LONDON, July 8, 2020 /PRNewswire/ -- Russia is among the biggest steel exporters in the world, delivering to a wide range of destinations. However, steel demand in all regions diminished as the world was hit by COVID-19 and most steel producers globally have struggled. Unlike steelmakers in other regions, Russian producers did not idle capacity but extended maintenances and lowered capacity utilisation in order to reduce output. Going forward, however, they will have to decide whether to take more decisive measures to keep production restricted, dependant on their ability to leverage their cost competitive advantages and the growth opportunities that export markets present.
Given that domestic steel demand is expected to remain weak in 2020, we believe that Russian mills will increase exports due to their low-cost advantages. There will be stronger exports to the EU, with expanded quota volumes, and to Southeast Asia, where demand is expected to recover faster than in other regions. This will not be enough, however, to sustain 2019 output levels and production in Russia will decline by 8% y/y.
Even during 2021, Russian demand is not expected to recover to pre-pandemic levels and output will be dependent on export demand. There is a risk of lower exports to the EU ultimately, due to the possible introduction of carbon border tariffs that could, feasibly, be introduced during the year. Sales to Southeast Asia, however, will be strong as demand there will be rising fast. As a result, net exports will rise and steel production will return to pre-COVID-19 levels by end-2021.
A strong domestic market premium reduced Russian steel exports in 2019
In 2019, carbon steel exports from Russia reduced by 12% y/y, to 27 Mt, as sales to traditional markets, such as Turkey, North America and the EU, fell sharply. On the other hand, exports to Asia rose by 9%, with Taiwan remaining the main destination and receiving over 3.5 Mt of material.

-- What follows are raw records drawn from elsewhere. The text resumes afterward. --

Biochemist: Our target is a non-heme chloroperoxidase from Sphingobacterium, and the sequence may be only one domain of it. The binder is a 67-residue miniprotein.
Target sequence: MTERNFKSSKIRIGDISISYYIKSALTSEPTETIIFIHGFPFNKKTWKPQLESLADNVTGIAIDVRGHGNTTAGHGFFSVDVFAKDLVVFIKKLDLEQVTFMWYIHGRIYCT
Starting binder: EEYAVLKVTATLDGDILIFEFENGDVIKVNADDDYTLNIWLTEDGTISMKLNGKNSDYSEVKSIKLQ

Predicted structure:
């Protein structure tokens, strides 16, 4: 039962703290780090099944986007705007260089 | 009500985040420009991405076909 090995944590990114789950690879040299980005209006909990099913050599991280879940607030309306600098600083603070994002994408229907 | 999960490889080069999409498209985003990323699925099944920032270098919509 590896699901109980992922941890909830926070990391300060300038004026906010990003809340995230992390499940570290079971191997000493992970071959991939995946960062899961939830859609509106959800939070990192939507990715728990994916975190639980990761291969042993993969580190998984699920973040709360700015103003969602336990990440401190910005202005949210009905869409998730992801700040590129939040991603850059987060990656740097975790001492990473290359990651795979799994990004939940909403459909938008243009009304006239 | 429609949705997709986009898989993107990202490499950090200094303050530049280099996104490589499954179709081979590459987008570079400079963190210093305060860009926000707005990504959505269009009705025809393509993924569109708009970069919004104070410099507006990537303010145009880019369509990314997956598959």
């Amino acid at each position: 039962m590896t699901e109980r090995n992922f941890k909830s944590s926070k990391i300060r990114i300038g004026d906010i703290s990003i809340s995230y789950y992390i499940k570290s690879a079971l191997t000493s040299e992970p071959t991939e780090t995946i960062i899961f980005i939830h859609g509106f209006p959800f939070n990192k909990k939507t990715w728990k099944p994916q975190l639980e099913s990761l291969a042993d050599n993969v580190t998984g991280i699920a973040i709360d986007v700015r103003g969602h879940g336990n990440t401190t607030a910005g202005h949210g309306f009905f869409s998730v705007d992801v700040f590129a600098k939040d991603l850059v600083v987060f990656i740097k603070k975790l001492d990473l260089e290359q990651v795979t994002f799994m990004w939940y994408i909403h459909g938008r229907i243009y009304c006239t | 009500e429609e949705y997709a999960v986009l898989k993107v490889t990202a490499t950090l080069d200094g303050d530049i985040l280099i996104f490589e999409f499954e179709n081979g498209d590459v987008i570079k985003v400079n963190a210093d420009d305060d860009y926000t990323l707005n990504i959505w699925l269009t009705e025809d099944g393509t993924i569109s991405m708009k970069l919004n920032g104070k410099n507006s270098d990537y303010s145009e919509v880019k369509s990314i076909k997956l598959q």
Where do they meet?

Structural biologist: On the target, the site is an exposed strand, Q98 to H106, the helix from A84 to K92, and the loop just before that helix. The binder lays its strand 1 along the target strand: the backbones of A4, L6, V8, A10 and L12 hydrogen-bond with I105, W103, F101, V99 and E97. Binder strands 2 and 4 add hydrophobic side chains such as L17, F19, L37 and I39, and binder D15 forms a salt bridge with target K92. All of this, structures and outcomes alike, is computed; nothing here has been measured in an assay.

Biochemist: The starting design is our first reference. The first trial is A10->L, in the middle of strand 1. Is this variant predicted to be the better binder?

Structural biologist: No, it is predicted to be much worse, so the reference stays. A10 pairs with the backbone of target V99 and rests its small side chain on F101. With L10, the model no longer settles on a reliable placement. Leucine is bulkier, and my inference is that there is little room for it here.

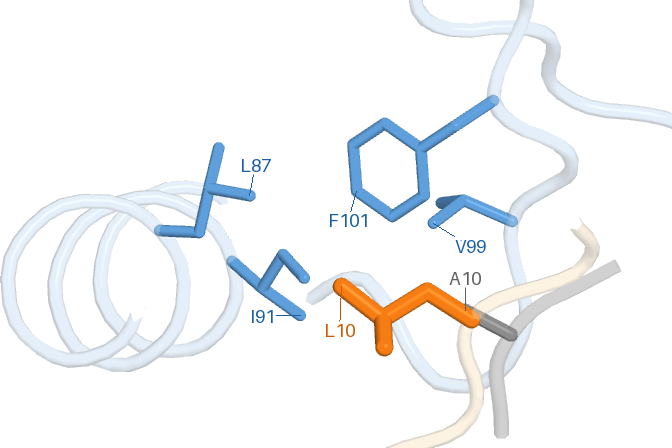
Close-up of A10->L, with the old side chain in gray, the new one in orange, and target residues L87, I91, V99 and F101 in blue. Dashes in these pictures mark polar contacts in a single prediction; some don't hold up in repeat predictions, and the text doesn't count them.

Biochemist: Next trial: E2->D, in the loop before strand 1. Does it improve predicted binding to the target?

Total exports were lower for a few reasons. Firstly, domestic demand for finished steel products in Russia increased by almost 10% during the year, while crude steel production remained virtually unchanged due to an already high capacity utilisation. This pulled the domestic market premium higher—for rebar it was $55 /t in 2019 compared with just $5 /t in 2018 and, for HR coil, the premium was $107 /t in 2019 compared with $55 /t a year earlier. With high premiums, producers naturally diverted more material to the domestic market to maximise profits.